*Work instruction*: Retype each entry exactly. Skip any pictures.

Dataset entries:
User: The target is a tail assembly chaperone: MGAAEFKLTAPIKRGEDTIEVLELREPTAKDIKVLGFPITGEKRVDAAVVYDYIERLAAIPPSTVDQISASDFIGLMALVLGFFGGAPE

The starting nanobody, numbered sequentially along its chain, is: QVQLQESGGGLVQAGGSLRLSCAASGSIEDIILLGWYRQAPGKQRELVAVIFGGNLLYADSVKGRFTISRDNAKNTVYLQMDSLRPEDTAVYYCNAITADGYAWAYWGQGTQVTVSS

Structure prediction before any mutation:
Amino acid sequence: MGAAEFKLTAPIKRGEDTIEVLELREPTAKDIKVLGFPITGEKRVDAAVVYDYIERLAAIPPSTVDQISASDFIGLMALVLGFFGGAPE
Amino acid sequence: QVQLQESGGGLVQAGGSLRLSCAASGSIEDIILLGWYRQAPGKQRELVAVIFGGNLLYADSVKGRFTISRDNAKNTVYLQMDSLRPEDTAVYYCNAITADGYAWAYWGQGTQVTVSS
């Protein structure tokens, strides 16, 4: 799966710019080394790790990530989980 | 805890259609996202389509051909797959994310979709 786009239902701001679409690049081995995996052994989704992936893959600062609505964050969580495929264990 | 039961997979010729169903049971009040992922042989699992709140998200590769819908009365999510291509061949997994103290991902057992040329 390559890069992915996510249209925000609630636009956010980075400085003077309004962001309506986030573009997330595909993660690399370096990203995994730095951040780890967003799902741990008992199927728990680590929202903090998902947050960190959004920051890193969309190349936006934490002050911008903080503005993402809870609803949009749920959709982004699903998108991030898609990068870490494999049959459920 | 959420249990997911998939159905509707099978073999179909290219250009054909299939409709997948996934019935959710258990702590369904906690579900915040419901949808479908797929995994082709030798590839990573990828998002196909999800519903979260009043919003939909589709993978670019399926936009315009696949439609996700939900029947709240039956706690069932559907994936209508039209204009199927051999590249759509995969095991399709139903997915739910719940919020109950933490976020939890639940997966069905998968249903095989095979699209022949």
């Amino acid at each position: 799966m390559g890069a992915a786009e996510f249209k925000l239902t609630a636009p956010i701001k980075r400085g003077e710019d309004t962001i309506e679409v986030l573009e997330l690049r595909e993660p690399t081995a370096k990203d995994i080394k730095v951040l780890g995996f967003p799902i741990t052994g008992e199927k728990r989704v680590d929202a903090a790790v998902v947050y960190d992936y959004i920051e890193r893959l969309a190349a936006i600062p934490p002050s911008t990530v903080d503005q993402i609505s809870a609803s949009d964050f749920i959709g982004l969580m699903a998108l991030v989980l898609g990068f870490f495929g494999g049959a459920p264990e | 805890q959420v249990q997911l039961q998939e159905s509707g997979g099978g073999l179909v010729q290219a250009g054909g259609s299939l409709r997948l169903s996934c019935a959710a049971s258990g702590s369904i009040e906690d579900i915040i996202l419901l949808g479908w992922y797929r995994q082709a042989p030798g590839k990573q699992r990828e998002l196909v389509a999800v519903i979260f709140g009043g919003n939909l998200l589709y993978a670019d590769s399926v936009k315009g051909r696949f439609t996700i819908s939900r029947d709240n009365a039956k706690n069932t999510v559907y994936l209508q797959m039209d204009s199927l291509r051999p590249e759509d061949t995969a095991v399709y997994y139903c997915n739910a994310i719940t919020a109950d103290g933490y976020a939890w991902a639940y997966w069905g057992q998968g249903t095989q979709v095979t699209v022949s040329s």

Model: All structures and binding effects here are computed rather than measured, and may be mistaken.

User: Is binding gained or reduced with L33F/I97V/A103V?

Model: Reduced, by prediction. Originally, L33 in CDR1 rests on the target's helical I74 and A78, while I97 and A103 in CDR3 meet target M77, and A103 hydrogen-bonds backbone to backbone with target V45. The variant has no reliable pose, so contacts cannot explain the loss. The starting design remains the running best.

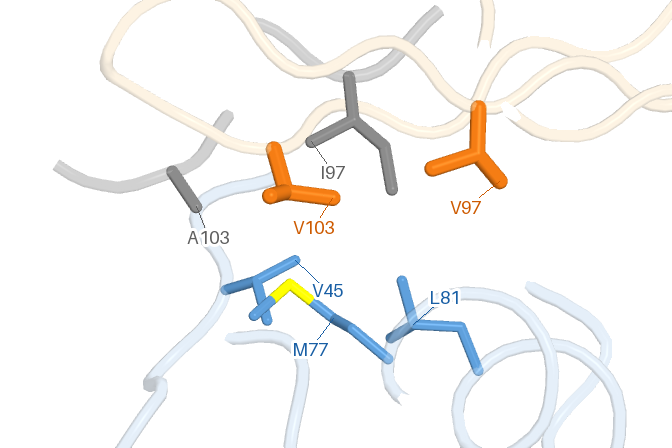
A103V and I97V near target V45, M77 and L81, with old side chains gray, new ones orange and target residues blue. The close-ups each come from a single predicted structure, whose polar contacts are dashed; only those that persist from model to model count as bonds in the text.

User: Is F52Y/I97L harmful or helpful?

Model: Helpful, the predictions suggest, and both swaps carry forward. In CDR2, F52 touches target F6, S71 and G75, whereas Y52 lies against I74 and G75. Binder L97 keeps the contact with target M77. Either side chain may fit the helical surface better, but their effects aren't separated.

*Response for this exercise*:
User: The target is a tail assembly chaperone: MGAAEFKLTAPIKRGEDTIEVLELREPTAKDIKVLGFPITGEKRVDAAVVYDYIERLAAIPPSTVDQISASDFIGLMALVLGFFGGAPE

The starting nanobody, numbered sequentially along its chain, is: QVQLQESGGGLVQAGGSLRLSCAASGSIEDIILLGWYRQAPGKQRELVAVIFGGNLLYADSVKGRFTISRDNAKNTVYLQMDSLRPEDTAVYYCNAITADGYAWAYWGQGTQVTVSS

Structure prediction before any mutation:
Amino acid sequence: MGAAEFKLTAPIKRGEDTIEVLELREPTAKDIKVLGFPITGEKRVDAAVVYDYIERLAAIPPSTVDQISASDFIGLMALVLGFFGGAPE
Amino acid sequence: QVQLQESGGGLVQAGGSLRLSCAASGSIEDIILLGWYRQAPGKQRELVAVIFGGNLLYADSVKGRFTISRDNAKNTVYLQMDSLRPEDTAVYYCNAITADGYAWAYWGQGTQVTVSS
């Protein structure tokens, strides 16, 4: 799966710019080394790790990530989980 | 805890259609996202389509051909797959994310979709 786009239902701001679409690049081995995996052994989704992936893959600062609505964050969580495929264990 | 039961997979010729169903049971009040992922042989699992709140998200590769819908009365999510291509061949997994103290991902057992040329 390559890069992915996510249209925000609630636009956010980075400085003077309004962001309506986030573009997330595909993660690399370096990203995994730095951040780890967003799902741990008992199927728990680590929202903090998902947050960190959004920051890193969309190349936006934490002050911008903080503005993402809870609803949009749920959709982004699903998108991030898609990068870490494999049959459920 | 959420249990997911998939159905509707099978073999179909290219250009054909299939409709997948996934019935959710258990702590369904906690579900915040419901949808479908797929995994082709030798590839990573990828998002196909999800519903979260009043919003939909589709993978670019399926936009315009696949439609996700939900029947709240039956706690069932559907994936209508039209204009199927051999590249759509995969095991399709139903997915739910719940919020109950933490976020939890639940997966069905998968249903095989095979699209022949």
């Amino acid at each position: 799966m390559g890069a992915a786009e996510f249209k925000l239902t609630a636009p956010i701001k980075r400085g003077e710019d309004t962001i309506e679409v986030l573009e997330l690049r595909e993660p690399t081995a370096k990203d995994i080394k730095v951040l780890g995996f967003p799902i741990t052994g008992e199927k728990r989704v680590d929202a903090a790790v998902v947050y960190d992936y959004i920051e890193r893959l969309a190349a936006i600062p934490p002050s911008t990530v903080d503005q993402i609505s809870a609803s949009d964050f749920i959709g982004l969580m699903a998108l991030v989980l898609g990068f870490f495929g494999g049959a459920p264990e | 805890q959420v249990q997911l039961q998939e159905s509707g997979g099978g073999l179909v010729q290219a250009g054909g259609s299939l409709r997948l169903s996934c019935a959710a049971s258990g702590s369904i009040e906690d579900i915040i996202l419901l949808g479908w992922y797929r995994q082709a042989p030798g590839k990573q699992r990828e998002l196909v389509a999800v519903i979260f709140g009043g919003n939909l998200l589709y993978a670019d590769s399926v936009k315009g051909r696949f439609t996700i819908s939900r029947d709240n009365a039956k706690n069932t999510v559907y994936l209508q797959m039209d204009s199927l291509r051999p590249e759509d061949t995969a095991v399709y997994y139903c997915n739910a994310i719940t919020a109950d103290g933490y976020a939890w991902a639940y997966w069905g057992q998968g249903t095989q979709v095979t699209v022949s040329s």

Model: All structures and binding effects here are computed rather than measured, and may be mistaken.

User: Is binding gained or reduced with L33F/I97V/A103V?

Model: Reduced, by prediction. Originally, L33 in CDR1 rests on the target's helical I74 and A78, while I97 and A103 in CDR3 meet target M77, and A103 hydrogen-bonds backbone to backbone with target V45. The variant has no reliable pose, so contacts cannot explain the loss. The starting design remains the running best.

A103V and I97V near target V45, M77 and L81, with old side chains gray, new ones orange and target residues blue. The close-ups each come from a single predicted structure, whose polar contacts are dashed; only those that persist from model to model count as bonds in the text.

User: Is F52Y/I97L harmful or helpful?

Model: Helpful, the predictions suggest, and both swaps carry forward. In CDR2, F52 touches target F6, S71 and G75, whereas Y52 lies against I74 and G75. Binder L97 keeps the contact with target M77. Either side chain may fit the helical surface better, but their effects aren't separated.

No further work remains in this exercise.